Hunting strategies and seasonal feeding
In rapids the fish is a powerful and fast swimmer, although it is more a stalker of prey than an active predator. They hunt in packs, often encircling fish and chasing them into the shallows where they are swallowed whole. They also congregate in large shoals where floodplains drain back into main rivers after the rainy season. Therein they lie in wait in deeper water and virtually scoop up shoals of small fish and juveniles of the larger species as they leave shallow water.
Breeding and early life
Breeding takes place during the rainy season when shoals of ripe fish move out into shallow flooded grasslands to spawn, and up 500,000 eggs are laid by each female often commencing during or soon after a heavy downpour. Once laid, the adults move quickly back into deeper water. The eggs hatch in ca. 36hr. and the fry tend to remain in the grassy flooded areas, relatively safe from the large fish predators, until falling water levels force them back into the main river. The importance of preserving Zimbabwe’s wetlands cannot be emphasised enough!
Survival in harsh conditions
Adults are often trapped in isolated pools in floodplains and non-perennial rivers and have been observed living in mud. There is no evidence that they can aestivate (spend a hot or dry period in a prolonged state of torpor or dormancy), although the exposed fish provide food for hungry predators and birds.
Migration and colonisation
Once the rains start, this fish begins extensive migrations and will colonise newly inundated vleis (wetlands) and watercourses, drainage ditches and the pans which have died out the previous winter. Huge specimens have been observed in tiny streams in Zimbabwean vleis.
Physiology and ecological research
The African sharptooth catfish, C. gariepinus, is a common fresh-water fish with large barbels found in many river systems in Zimbabwe, and the young have spotted skin. The literature includes a number of ecological studies of this fish, although more extensive research needs to establish their physiological adaptation toward food intake and metabolism thereof.
Unique liver structure
- gariepinusis unique in that it contains two embedded lateral liver lobes in its musculature connected via bile ductules and blood vessels to the main liver lobe in the body. A new avenue in the ecological adaptations of organ metabolism of this fish could be explored by considering possible functional differences between its lobes.

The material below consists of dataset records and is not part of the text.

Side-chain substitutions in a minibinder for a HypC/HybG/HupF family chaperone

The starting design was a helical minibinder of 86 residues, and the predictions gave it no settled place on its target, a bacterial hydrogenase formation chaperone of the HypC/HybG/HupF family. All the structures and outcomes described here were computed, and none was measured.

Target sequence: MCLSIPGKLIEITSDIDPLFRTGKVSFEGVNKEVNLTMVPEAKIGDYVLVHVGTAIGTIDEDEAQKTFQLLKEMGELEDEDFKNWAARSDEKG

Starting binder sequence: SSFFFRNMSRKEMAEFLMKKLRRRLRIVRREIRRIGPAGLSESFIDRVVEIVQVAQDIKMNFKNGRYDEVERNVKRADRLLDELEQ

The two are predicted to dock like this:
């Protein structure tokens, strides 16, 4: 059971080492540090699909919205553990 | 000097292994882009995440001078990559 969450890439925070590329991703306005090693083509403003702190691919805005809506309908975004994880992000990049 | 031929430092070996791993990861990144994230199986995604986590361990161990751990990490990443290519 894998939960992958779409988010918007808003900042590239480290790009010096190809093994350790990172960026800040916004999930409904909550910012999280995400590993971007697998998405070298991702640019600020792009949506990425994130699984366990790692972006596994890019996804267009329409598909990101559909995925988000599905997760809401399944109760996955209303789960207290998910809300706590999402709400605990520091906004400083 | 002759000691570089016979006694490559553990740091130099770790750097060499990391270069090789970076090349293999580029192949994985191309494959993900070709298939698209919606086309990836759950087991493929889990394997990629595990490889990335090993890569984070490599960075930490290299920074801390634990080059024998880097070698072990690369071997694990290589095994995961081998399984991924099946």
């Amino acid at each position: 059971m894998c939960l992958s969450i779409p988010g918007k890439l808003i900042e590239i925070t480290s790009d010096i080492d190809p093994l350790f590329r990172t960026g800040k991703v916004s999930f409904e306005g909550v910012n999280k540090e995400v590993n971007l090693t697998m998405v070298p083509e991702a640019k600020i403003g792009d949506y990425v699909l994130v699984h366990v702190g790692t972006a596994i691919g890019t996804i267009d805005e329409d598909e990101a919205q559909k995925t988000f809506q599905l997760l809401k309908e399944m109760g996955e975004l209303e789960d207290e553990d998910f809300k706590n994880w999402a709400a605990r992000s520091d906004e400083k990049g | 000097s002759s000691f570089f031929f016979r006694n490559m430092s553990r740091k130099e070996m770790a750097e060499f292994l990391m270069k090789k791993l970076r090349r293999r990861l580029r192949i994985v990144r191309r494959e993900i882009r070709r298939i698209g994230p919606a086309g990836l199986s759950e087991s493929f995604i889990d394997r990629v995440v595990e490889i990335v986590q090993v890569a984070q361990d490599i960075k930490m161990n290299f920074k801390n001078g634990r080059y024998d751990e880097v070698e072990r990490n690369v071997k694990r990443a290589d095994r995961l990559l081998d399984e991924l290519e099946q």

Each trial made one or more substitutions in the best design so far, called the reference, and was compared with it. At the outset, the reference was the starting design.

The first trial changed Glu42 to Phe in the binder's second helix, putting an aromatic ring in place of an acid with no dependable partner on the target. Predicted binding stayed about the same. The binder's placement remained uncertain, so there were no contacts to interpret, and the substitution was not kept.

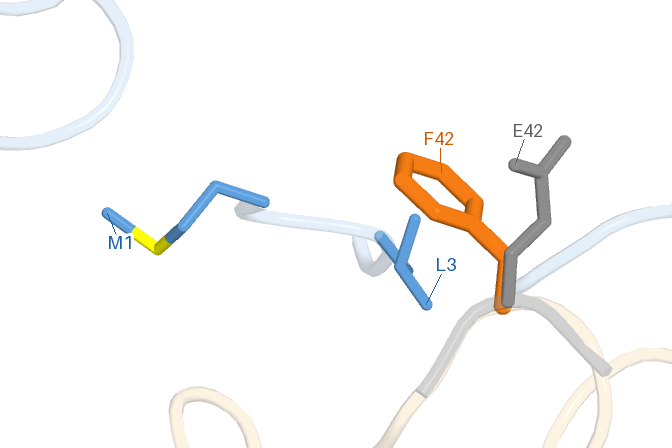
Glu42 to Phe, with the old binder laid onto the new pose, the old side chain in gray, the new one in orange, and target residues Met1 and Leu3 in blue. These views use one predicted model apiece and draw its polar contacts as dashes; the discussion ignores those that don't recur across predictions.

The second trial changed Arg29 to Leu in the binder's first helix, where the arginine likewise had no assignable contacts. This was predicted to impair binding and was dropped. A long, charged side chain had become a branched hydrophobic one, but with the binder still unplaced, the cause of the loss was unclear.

Health considerations and consumption
The fish can be farmed in large commercial fish ponds, harvested and sold to the local market. From an angling perspective, knowledge of the storage capacity of the liver might be useful indirectly for determining the best waterways to catch the fish given their associations with food intake. Additionally, the embedded lobes consumed with the meat may pose a significant health hazard due to possible accumulation of environmental toxins, heavy metals and pollutants therein. However, if these lobes together with the main liver are carefully removed and discarded with the other entrails, the meat will, if thoroughly cooked in order to destroy helminth parasites (such as schistosomes, which rely on the freshwater snail Biomphalaria sp. as an intermediate host), be very nutritious.
Preparation and serving
Indeed, the fish is commonly filleted and the meat marinated in a salt, pepper, herb and vinegar mix over night before being grilled in an oven or over an open fire. The meat adorned with gravy and fresh lemon juice, is delicious and well-eaten with vegetables and rice or sadza, and, of course, enjoyed with a Lion or Castle Lager or cool-drink, followed by snacks of Willard’s Corn-Curls or Things.